The high-speed data acquisition circuit 33 samples the analog signal at a certain frequency and converts the extracted amplitude into a digital value for storage, and records pulse reflection or pulse current waveform. If the ranging resolution of 1m is to be realized, the time resolution of waveform sampling is required to be about 10ns, and the corresponding data acquisition frequency is 100MHz. The clock frequency of general central control unit 30 is only ten megahertz, it is difficult to directly control the A/D (analog quantity/digital quantity) conversion and storage of signal. The device designs a unique ultra-high-speed 100MHz data acquisition circuit, which automatically completes the sampling and conversion of the pulse reflection waveform and temporarily stores it in a data buffer without the interference of the central control unit 30 . After one waveform recording is completed, the central control unit 30 takes out the pulse reflection or pulse current waveform data in the data buffer through the interface circuit for processing.

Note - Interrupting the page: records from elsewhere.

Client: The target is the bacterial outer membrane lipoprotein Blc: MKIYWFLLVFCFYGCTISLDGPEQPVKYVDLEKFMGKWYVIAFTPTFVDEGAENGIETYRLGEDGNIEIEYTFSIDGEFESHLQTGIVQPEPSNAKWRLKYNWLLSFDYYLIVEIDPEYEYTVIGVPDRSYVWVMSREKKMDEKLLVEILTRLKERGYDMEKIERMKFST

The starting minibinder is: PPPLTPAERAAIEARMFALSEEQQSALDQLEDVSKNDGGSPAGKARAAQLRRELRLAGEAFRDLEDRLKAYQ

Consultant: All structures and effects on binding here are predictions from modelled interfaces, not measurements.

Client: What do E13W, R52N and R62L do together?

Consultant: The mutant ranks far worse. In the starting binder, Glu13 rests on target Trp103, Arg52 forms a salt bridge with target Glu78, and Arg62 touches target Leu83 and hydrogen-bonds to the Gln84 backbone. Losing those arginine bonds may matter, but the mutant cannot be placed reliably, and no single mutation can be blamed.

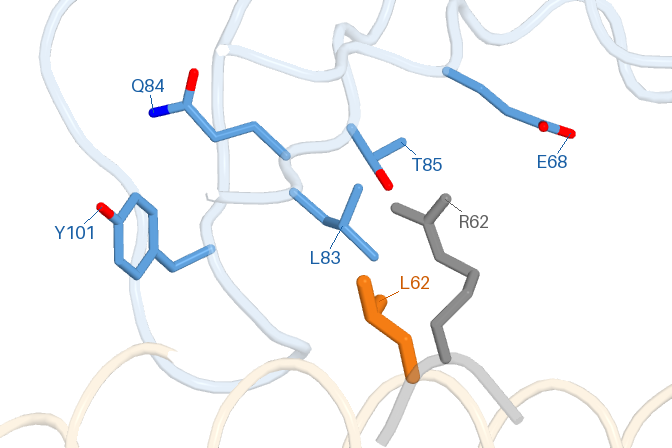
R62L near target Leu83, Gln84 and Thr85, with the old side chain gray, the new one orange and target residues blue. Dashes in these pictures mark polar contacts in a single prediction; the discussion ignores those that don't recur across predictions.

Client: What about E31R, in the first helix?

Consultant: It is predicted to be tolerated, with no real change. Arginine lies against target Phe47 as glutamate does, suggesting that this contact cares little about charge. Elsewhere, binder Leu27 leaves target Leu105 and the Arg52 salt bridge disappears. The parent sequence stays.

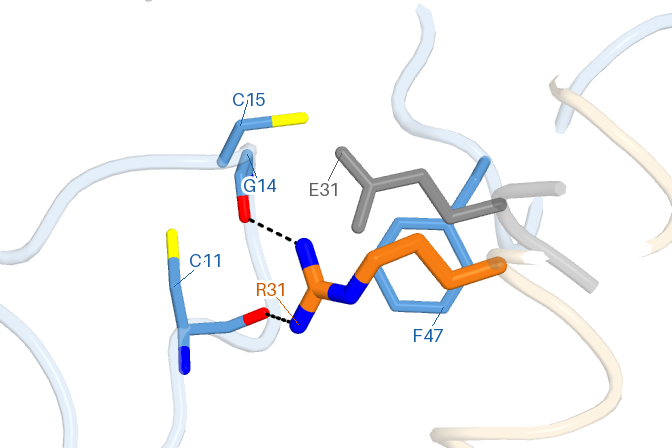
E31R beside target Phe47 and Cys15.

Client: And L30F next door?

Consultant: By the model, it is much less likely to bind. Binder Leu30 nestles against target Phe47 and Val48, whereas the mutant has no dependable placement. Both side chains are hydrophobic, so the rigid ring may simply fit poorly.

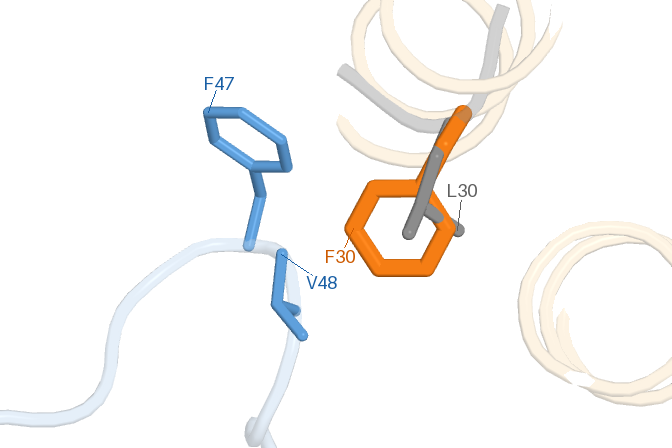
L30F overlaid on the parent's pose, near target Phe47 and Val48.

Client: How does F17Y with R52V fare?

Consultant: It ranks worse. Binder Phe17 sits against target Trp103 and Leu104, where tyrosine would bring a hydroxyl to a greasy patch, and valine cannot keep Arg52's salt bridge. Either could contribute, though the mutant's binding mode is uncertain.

The above-mentioned embodiments are only examples for clearly illustrating the present invention, rather than limiting the implementation of the present invention. For those of ordinary skill in the art, other changes or changes in different forms can be made on the basis of the above description. It is not necessary and impossible to exhaustively list all the implementation manners here.

Claims (1)

1. a cable fault simulation, alignment system, it is characterised in that including: cable fault simulation box (1), the electrode installing plate (5) being located in cable fault simulation box (1) and be located at three inlet wire electrodes (6) on electrode installing plate (5) and three go out line electrode (7); Three inlet wire electrodes (6) are connected with the three-phase core in inlet wire cable (8) respectively, and three go out line electrode (7) and are connected with the three-phase core in outlet cable respectively; Be provided with at inlet wire electrode (6) with go out the resistance box (10) simulating disconnection fault, low resistance faults, high resistive fault and arcing fault between line electrode (7) in described cable fault simulation box (1), with described go out the end of outlet cable that is connected of line electrode (7) be provided with hv cable termination (12);Hv cable termination (12) is used for connecting cable fault positioning detector;

This cable fault positioning detector includes: what central control unit (30) was connected with central control unit (30) is used for launching the impulse ejection circuit (31) of pulse signal to tested cable, being used for the reflection receivable circuit (32) receiving the reflected signal from described tested cable and the High Speed Data Acquisition Circuit (33) being connected with the data acquisition input of central control unit (30); The outfan of reflection receivable circuit (32) is connected with the input of High Speed Data Acquisition Circuit (33);

It is provided with being used for of being connected with each inlet wire electrode (6) and the insulator that respectively goes out on line electrode (7) in described cable fault simulation box (1) monitor each inlet wire electrode (6) and respectively go out the monitor (11) of voltage status of line electrode (7);

Described impulse ejection circuit (31) including: pulse transformer (T1) that the amplifying circuit (22) that the intervalometer (21) being respectively connected with the enabling signal outfan of the preset outfan of central control unit (30) and central control unit (30) is connected with the outfan of intervalometer (21) is connected with the outfan of amplifying circuit (22) and the coupling transformer (T2) that pulse transformer (T1) is coupled and internal driving balancing circuitry (23); First secondary coil (L3) of pulse transformer (T1), first primary coil (L5) of coupling transformer (T2) and internal driving balancing circuitry (23) constitute loop; The second subprime coil (L2) of pulse transformer (T1), second primary coil (L4) of coupling transformer (T2) and tested cable constitute loop; The secondary coil (L6) of coupling transformer (T2) is connected with reflection receivable circuit (32).